Noise Level Meter

Estimate microphone noise floor and room noise level in dBFS.

Noise Level Meter helps users checking headset microphones, laptop mics, USB mics, and audio input quality. It focuses on input permission, volume and peaks, noise floor, frequency and channel behavior and runs directly in the browser.

What this page checks

  • input permission
  • volume and peaks
  • noise floor
  • frequency and channel behavior
  • Noise Level Meter result interpretation

How to use Noise Level Meter

  1. Open Noise Level Meter on the same browser and device you want to diagnose.
  2. Microphone pages require browser microphone permission and analyze the signal locally.
  3. Run the visible microphone test controls and watch the live result area update before judging the hardware.
  4. Repeat the test once or twice, then compare related InputLab tools if the microphone behavior looks inconsistent.

How to read the result

Noise Level Meter is most useful when you read the result as a practical browser diagnostic. Input gain, noise suppression, selected device, browser processing, and room noise affect the signal. A repeated pattern across multiple runs is more meaningful than one isolated spike, missed event, or visual artifact.

Privacy and permissions

Microphone pages require browser microphone permission and analyze the signal locally. Tests are designed to run locally in the browser, with permissions controlled by the browser.

Noise Level Meter FAQ

What does Noise Level Meter check?

Estimate microphone noise floor and room noise level in dBFS. It is designed for users checking headset microphones, laptop mics, USB mics, and audio input quality.

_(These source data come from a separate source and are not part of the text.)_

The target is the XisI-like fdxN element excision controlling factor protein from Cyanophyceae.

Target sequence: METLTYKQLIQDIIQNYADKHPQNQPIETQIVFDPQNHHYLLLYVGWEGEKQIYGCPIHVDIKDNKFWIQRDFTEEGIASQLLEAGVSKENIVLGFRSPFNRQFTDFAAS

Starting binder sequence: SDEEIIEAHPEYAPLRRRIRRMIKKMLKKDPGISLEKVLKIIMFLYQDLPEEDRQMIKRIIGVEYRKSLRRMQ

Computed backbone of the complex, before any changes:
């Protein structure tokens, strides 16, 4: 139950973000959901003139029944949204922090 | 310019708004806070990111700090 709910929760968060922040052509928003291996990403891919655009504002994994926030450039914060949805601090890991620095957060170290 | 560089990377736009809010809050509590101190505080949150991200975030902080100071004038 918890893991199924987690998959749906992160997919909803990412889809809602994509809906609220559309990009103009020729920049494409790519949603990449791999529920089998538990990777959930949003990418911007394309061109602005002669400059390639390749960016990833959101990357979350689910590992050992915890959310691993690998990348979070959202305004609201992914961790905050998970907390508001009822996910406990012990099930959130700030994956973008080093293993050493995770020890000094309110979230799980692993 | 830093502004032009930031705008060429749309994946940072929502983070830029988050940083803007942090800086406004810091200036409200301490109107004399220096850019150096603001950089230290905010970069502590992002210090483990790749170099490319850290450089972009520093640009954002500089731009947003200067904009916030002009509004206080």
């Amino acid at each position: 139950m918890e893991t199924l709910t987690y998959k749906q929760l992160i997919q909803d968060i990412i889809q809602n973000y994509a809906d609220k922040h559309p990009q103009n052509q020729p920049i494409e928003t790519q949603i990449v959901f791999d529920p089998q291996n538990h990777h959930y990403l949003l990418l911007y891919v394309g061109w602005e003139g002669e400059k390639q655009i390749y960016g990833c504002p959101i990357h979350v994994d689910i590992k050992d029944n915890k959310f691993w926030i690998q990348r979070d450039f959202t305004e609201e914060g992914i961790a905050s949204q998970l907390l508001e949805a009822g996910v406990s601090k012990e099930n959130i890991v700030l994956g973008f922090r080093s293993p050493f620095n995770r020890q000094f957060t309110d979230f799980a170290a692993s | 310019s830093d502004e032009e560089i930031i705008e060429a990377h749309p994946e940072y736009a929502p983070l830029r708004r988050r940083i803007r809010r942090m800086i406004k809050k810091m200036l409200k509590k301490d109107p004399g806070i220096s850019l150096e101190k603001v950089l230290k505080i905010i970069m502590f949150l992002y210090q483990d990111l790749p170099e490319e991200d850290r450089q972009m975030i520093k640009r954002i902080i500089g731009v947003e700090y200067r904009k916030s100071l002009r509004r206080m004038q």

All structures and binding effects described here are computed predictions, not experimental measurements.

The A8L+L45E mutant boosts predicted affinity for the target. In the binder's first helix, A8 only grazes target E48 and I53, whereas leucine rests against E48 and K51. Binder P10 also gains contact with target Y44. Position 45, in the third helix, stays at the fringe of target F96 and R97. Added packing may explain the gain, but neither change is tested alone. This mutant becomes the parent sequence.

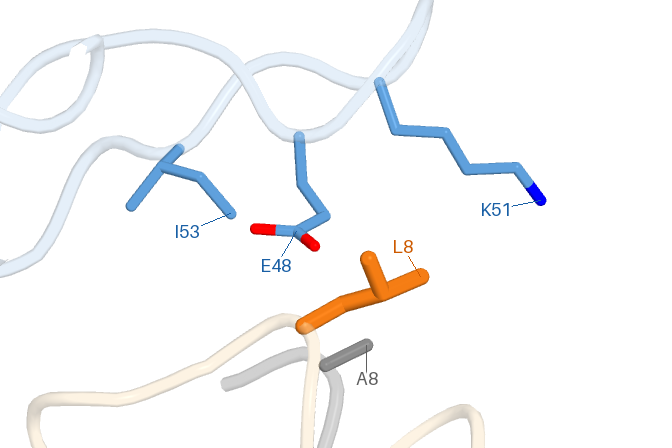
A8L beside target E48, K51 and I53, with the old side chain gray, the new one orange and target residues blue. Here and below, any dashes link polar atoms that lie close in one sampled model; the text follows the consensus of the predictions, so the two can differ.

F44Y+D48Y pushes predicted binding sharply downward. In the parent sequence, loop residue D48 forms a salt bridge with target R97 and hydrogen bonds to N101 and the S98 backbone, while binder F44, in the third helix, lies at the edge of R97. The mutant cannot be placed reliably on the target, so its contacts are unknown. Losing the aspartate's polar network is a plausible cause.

Is Noise Level Meter accurate?

Input gain, noise suppression, selected device, browser processing, and room noise affect the signal.

Do I need to install anything for Noise Level Meter?

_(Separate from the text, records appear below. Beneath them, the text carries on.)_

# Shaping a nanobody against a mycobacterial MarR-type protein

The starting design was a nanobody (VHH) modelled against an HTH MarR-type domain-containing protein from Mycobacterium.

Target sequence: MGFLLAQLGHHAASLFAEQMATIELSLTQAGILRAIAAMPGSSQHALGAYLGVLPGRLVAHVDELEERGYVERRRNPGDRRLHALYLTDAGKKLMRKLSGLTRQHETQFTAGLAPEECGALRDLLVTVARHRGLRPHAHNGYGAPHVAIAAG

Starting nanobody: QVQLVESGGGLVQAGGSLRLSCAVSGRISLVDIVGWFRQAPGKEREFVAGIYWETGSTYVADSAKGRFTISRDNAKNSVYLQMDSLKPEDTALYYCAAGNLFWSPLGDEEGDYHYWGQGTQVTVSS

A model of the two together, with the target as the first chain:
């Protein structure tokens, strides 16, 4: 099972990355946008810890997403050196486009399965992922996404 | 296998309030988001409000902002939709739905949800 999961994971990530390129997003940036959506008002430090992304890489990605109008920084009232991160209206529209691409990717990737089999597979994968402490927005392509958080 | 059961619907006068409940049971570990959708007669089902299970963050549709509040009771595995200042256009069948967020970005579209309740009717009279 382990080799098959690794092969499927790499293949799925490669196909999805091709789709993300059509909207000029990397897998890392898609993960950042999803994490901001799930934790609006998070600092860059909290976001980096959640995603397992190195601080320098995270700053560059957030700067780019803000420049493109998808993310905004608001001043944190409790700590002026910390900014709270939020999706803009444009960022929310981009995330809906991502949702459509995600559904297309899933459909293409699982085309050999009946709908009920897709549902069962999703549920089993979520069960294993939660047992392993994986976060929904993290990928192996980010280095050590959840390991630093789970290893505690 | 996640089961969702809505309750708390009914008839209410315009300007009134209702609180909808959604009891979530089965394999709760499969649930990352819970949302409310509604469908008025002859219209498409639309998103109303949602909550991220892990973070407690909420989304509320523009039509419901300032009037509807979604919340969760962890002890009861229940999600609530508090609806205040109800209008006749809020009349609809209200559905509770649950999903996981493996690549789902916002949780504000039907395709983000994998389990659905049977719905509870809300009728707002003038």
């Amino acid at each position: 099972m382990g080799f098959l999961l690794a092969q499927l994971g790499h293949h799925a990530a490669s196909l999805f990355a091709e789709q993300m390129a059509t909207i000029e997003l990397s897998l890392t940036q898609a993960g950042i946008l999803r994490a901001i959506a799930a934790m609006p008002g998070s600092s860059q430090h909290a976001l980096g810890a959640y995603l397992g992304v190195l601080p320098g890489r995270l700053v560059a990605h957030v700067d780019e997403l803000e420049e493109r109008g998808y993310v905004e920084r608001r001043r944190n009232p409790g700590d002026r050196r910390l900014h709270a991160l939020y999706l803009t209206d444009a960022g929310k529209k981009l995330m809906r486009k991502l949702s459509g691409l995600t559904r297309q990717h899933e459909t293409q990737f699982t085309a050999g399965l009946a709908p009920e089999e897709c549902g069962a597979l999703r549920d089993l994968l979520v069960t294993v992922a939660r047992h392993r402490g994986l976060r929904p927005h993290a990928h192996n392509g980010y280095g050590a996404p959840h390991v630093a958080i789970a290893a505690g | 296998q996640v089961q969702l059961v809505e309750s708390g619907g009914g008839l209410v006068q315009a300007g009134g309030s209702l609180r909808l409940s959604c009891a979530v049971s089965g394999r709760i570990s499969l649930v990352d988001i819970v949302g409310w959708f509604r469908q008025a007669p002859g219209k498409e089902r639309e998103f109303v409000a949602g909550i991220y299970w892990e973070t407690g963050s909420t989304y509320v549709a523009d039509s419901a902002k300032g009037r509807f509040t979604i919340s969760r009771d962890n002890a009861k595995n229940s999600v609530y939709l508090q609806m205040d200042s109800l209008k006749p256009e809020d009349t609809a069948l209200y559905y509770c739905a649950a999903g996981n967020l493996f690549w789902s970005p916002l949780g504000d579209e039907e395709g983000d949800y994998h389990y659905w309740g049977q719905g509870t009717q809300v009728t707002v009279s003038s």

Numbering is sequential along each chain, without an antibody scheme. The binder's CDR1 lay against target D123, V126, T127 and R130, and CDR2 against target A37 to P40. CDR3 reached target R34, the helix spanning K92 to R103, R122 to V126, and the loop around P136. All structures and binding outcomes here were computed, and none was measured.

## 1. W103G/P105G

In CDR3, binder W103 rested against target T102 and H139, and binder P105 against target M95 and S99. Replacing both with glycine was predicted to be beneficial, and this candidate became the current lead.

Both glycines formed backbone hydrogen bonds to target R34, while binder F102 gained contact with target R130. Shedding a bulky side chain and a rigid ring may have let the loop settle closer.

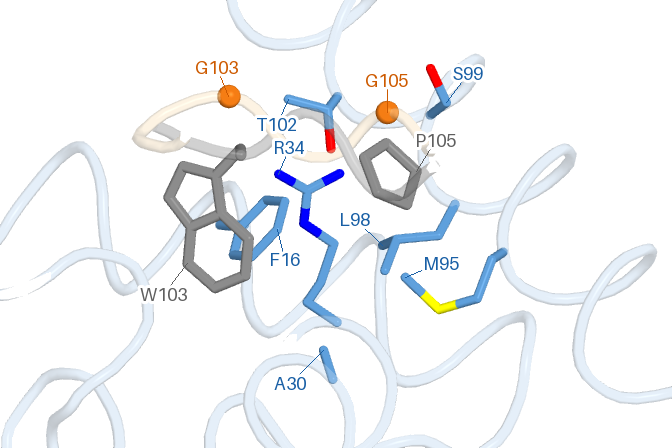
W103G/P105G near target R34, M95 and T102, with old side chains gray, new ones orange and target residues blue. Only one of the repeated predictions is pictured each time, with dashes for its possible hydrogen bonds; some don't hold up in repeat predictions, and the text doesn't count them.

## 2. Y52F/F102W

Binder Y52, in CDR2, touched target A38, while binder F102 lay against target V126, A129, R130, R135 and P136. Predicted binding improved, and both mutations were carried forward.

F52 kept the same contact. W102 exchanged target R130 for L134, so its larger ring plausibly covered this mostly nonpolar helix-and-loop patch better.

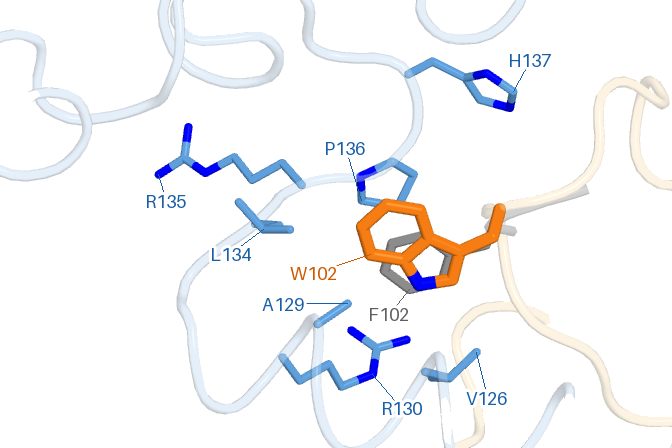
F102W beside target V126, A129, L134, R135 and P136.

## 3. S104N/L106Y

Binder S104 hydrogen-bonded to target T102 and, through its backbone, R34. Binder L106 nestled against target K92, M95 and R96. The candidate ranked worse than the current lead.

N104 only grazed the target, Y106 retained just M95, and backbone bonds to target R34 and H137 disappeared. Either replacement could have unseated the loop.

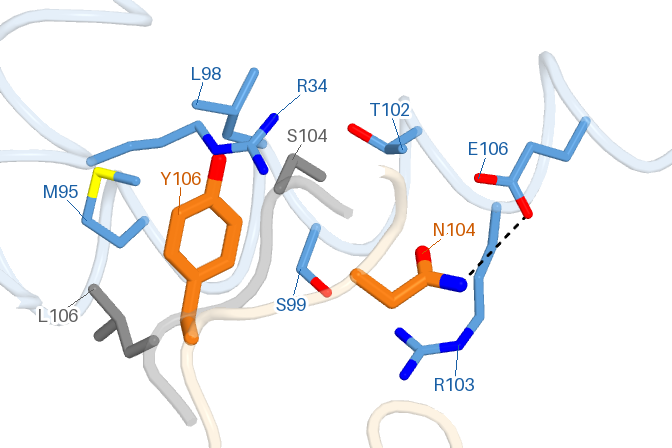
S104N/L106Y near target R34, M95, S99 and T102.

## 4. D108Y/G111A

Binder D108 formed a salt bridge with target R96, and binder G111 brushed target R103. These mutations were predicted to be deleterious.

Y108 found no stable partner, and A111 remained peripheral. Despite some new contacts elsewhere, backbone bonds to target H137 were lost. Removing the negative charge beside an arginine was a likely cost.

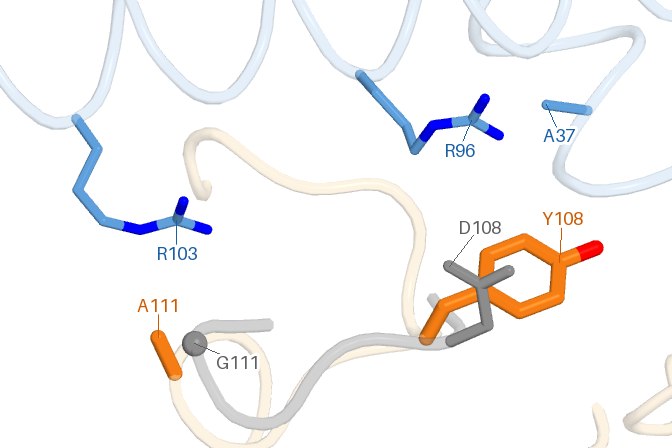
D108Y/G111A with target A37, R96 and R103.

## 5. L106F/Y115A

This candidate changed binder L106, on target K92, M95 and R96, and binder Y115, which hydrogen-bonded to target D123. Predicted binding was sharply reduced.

No. Microphone pages require browser microphone permission and analyze the signal locally.

Are results uploaded to a server?

The microphone signal is analyzed locally in the browser. InputLab does not need to upload your audio stream.

What should I try if the result looks wrong?

Check browser focus, device selection, operating-system settings, and then run related microphone tools to separate a device problem from a browser or permission issue.